Laminar-protuberant like p-FeS2 rooted in mesoporous carbon sheets as high capacity anode for Na-ion batteries

Iron sulfide (FeS2) serves as tempting anode material for sodium-ion batteries (SIBs) owing to their higher theoretical specific capacity and truncated cost. However, the huge volume expansion during electrochemical cycling lowers the electro-conductivity and restricts their practical usage. In this study, a FeS2/carbon hybrid composite has been prepared through hydrothermal reaction and tested as a negative electrode for SIBs. The morphological analysis presents void betwixt p-FeS2 particles, ensuring structural reliability. X-ray photoelectron spectroscopy and X-ray absorption spectroscopy techniques are executed to examine the chemical environment and oxidation states for discharged/charged FeS2/C. When tested as an anode, the initial sodiation/desodiation capacity was recorded as 679/562 mAh g-1 at a rate of 0.05 C (where 1 C = 447 mA g-1).

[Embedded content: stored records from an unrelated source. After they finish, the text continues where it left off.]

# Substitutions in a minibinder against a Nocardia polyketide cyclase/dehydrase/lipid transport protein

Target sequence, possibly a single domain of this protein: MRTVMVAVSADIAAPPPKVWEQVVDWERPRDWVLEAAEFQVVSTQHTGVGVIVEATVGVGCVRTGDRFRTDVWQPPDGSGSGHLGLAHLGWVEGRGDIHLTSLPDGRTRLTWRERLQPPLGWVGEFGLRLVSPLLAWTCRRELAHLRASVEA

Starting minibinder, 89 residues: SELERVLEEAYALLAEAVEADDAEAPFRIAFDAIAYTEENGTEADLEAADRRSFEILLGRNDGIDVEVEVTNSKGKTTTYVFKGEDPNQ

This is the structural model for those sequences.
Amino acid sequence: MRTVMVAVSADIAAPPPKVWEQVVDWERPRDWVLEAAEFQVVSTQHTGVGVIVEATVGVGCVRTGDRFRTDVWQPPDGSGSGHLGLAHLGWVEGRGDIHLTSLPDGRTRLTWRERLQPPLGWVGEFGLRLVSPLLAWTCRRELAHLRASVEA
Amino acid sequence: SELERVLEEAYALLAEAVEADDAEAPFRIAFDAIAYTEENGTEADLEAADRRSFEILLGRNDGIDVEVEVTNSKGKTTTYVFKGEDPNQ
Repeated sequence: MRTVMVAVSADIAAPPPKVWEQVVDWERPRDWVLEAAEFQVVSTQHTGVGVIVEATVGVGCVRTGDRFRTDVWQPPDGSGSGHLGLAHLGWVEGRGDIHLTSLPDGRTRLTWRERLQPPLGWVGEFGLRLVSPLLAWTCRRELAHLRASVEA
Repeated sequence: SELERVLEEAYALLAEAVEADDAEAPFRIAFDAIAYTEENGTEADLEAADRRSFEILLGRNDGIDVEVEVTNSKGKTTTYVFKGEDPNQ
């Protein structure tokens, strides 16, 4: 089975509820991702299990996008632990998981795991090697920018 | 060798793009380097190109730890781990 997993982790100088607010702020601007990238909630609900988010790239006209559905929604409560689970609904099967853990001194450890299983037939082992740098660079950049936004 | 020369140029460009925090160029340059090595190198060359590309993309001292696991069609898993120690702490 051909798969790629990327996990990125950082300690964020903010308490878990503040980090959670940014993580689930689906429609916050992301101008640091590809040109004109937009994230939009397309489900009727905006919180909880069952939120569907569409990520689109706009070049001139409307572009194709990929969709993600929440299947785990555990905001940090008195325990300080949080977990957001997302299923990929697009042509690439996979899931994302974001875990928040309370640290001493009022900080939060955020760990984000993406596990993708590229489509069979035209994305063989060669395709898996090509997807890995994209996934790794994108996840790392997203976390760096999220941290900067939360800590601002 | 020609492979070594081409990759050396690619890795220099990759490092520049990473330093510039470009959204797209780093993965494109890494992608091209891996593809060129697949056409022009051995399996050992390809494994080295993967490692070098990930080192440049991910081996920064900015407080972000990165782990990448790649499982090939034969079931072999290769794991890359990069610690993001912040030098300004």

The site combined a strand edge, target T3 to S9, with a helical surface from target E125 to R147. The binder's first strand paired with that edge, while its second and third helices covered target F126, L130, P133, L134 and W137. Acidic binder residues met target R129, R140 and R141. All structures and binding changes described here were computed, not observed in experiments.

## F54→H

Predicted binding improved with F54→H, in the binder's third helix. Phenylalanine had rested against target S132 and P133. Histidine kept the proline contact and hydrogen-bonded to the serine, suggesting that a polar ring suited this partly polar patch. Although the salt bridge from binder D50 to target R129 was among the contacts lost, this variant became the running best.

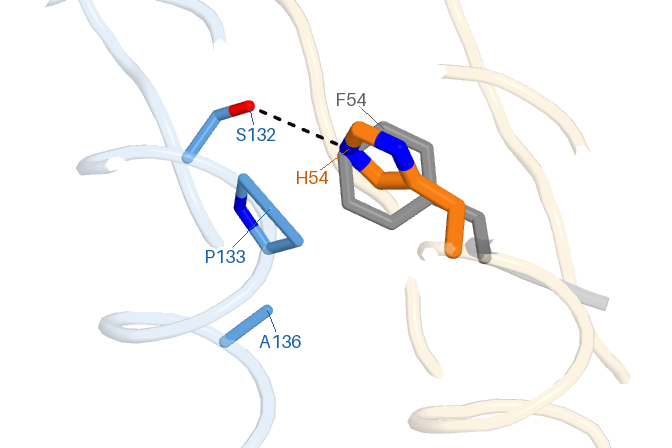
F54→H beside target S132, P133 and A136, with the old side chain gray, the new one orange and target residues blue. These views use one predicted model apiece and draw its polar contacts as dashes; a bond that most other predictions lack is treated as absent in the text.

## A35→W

The rate performance of FeS2/C was evaluated in a range of 0.05-10.0 C where the material delivers a capacity of 319 mAh g-1 at 10.0 C. The FeS2/C composite exhibited an excellent Na storage capacity of 402 mAh g-1 after 200 cycles at 0.05 C with capacity retention and coulombic efficiency of 72% and 99.5%, respectively. The improved adsorption of Na-ions, good rate capacity and cycling stability is promoted from the synergistic interaction among FeS2 par-ticles sited on the conductive sheets of mesoporous carbon matrix. Moreover, mesoporous carbon matrix is deemed responsible for better charge transfer and suppressing volume expansion during insertion/extraction cycles.

Automated summary

In this study, a FeS2/carbon hybrid composite was prepared for sodium-ion batteries (SIBs) as a negative electrode. The FeS2/C composite exhibited excellent structural reliability, sodium storage capacity, and rate performance. The synergistic interaction among FeS2 particles sited on the conductive sheets of mesoporous carbon matrix contributed to the improved adsorption of sodium ions, good rate capacity, and cycling stability.